» TASK GOAL: In the records below, find the line with "All structures and" and the line with "I33V/D101T is predicted"; return exactly those lines and every line between them.

**** DATA FOR THE TASK ****

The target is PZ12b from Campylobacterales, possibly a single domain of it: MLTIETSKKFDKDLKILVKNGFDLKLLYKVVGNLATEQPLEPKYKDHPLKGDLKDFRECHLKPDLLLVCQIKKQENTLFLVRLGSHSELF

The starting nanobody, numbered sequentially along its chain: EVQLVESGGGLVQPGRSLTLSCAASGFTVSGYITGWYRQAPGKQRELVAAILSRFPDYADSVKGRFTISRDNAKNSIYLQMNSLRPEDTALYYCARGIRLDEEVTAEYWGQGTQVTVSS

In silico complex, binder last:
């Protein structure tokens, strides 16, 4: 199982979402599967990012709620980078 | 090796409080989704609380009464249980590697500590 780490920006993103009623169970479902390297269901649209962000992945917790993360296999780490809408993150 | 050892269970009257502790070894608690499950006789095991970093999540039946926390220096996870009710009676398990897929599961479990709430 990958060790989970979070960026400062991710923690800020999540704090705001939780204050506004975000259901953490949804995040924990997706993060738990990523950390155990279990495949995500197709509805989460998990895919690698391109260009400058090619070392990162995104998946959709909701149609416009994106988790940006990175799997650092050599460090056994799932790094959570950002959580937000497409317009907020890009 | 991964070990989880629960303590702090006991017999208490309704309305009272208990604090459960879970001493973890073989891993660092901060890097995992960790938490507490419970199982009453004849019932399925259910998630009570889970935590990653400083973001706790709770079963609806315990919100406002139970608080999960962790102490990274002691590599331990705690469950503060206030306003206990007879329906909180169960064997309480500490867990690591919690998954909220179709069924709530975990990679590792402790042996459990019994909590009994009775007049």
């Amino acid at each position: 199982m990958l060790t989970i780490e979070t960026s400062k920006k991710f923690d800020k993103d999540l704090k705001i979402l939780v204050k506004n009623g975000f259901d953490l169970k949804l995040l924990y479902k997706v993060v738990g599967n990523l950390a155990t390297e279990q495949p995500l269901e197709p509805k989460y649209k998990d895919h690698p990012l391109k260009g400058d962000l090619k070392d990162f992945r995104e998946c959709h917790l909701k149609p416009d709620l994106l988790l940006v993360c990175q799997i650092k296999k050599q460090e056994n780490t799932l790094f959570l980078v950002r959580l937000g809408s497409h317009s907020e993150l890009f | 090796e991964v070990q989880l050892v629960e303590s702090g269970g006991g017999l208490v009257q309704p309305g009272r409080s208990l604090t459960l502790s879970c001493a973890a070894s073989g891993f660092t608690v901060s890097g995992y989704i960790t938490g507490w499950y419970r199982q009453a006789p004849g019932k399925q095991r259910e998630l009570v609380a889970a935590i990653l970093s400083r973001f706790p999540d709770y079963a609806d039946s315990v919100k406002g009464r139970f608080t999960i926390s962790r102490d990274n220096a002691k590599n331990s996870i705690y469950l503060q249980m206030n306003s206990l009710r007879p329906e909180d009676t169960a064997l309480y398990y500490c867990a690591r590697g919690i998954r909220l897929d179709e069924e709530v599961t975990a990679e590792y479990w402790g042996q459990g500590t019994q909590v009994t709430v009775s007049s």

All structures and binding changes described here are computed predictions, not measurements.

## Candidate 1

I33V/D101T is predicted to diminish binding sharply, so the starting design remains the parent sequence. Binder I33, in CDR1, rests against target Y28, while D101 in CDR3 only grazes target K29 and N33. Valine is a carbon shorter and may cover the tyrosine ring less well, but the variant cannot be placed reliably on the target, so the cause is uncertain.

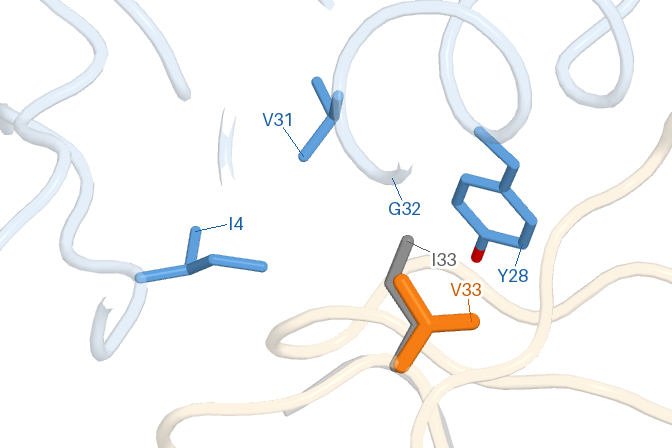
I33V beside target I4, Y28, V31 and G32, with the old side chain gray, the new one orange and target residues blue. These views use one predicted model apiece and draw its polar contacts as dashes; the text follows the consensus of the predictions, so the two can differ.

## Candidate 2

****

» ANSWER BOX:
All structures and binding changes described here are computed predictions, not measurements.

## Candidate 1

I33V/D101T is predicted to diminish binding sharply, so the starting design remains the parent sequence. Binder I33, in CDR1, rests against target Y28, while D101 in CDR3 only grazes target K29 and N33. Valine is a carbon shorter and may cover the tyrosine ring less well, but the variant cannot be placed reliably on the target, so the cause is uncertain.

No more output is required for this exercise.